Все так и покатились со смеху. Конечно, не Юра, а хозяйственная умелица Света заварила и разлила по фарфоровым китайским чашкам прекрасный восточный напиток. Одна лишь Татьяна Кирилловна пила из старого несервизного бокала, который когда-то кто-то из нас подарил ей к празднику 8 Марта.

– Татьяна Кирилловна, расскажите о себе!

И в который уже раз она вспоминала – для нас:

– Я жила во Владикавказе, там несколько было соборов, и рядом с нами стояла церковь, меня туда водила бабушка, я привыкла к церковным службам, к церковным песнопениям. В 43-м году во время войны мы переехали в Сталинград. Было очень тяжко, очень, и я часто приходила в Свято-Никитскую церковь молиться.
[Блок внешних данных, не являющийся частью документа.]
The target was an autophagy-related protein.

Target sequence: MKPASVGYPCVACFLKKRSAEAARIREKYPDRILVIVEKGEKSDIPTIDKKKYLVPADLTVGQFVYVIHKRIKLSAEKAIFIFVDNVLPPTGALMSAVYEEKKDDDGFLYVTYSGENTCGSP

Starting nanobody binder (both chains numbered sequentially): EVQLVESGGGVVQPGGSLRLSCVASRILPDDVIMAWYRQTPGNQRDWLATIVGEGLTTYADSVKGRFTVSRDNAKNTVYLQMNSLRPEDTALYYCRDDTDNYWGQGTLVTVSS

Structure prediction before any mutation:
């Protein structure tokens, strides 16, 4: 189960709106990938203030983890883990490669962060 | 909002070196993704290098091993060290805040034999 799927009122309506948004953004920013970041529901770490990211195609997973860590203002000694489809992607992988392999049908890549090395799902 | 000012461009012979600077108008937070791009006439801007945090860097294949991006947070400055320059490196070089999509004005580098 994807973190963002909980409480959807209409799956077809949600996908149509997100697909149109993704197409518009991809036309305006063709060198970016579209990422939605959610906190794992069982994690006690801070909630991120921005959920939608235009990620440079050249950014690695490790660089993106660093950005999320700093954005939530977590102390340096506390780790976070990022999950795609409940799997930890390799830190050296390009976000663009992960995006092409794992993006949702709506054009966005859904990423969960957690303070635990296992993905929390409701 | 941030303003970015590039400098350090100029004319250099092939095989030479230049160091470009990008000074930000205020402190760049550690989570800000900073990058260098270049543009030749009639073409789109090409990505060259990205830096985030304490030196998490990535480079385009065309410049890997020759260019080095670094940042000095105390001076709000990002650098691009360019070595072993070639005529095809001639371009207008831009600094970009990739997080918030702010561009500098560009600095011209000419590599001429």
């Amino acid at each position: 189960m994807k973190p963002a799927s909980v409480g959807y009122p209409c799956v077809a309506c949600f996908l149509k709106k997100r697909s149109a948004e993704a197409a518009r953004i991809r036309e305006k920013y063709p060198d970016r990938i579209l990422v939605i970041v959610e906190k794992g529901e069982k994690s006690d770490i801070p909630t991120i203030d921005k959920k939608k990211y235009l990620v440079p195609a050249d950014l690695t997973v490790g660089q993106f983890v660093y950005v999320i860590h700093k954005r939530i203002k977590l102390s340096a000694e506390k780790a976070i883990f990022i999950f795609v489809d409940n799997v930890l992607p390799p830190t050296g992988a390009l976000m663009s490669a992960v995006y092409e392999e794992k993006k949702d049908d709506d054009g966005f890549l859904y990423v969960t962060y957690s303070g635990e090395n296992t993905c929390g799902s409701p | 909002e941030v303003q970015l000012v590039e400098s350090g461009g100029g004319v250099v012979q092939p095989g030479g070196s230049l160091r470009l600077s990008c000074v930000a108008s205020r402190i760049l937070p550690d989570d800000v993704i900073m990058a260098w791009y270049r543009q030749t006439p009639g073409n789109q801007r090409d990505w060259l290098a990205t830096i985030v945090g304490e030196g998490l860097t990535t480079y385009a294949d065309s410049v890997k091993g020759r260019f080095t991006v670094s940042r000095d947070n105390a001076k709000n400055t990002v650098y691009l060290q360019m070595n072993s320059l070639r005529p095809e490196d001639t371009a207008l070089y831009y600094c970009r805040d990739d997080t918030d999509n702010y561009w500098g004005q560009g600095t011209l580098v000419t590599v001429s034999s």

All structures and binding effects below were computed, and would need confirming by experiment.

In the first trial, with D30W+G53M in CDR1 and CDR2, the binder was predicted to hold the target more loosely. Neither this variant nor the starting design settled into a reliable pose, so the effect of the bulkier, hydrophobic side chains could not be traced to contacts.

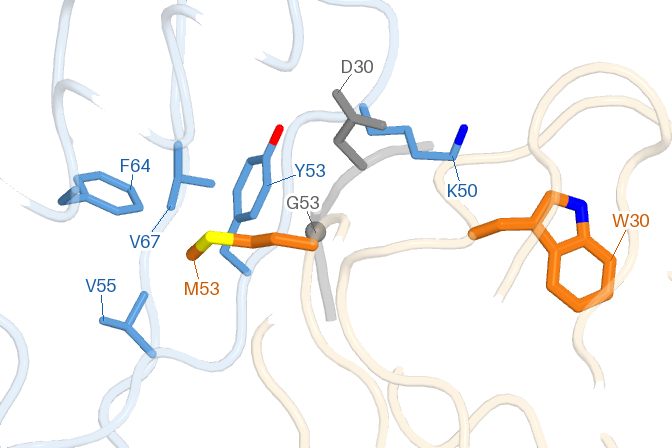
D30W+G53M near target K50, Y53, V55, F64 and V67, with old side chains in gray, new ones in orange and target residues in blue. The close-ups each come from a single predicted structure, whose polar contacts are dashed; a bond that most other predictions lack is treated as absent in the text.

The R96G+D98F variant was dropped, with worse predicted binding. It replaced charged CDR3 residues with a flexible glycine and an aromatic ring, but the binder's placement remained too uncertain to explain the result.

А когда был День Победы, колокола, несмотря ни на какие запрещения, били на всю округу! И во дворе церковном, и около – везде были люди: молились, плакали, ликовали, всю ночь Отрада колобродила! Хорошее имя – Отрада, поэтому, наверное, здесь церковь и сохранилась. Был еще Казанский собор – вот и все храмы на весь Сталинград. Правда, слышали мы, что сразу после ухода немцев в поселке Ельшанка построили маленькую церковь Александра Невского. Ну, а с вами, действительно, мы часто гуляли возле храма в Отраде, и я всегда молилась – про себя, неслышно, вам не говорила, ведь тогда это не было принято. А теперь церковь в жизнь людей вошла, но изменились люди. Куда-то исчезли бескорыстие и доброжелательность, каждый старается жить сам по себе. Или нет? Во всяком случае, наш класс доказал обратное: вы всегда вместе. Когда сгорел у Сережи Синькина дом, всем классом ведь делали ремонт. Вы всегда были нужны друг другу, приходили и выручали. И сейчас – вместе.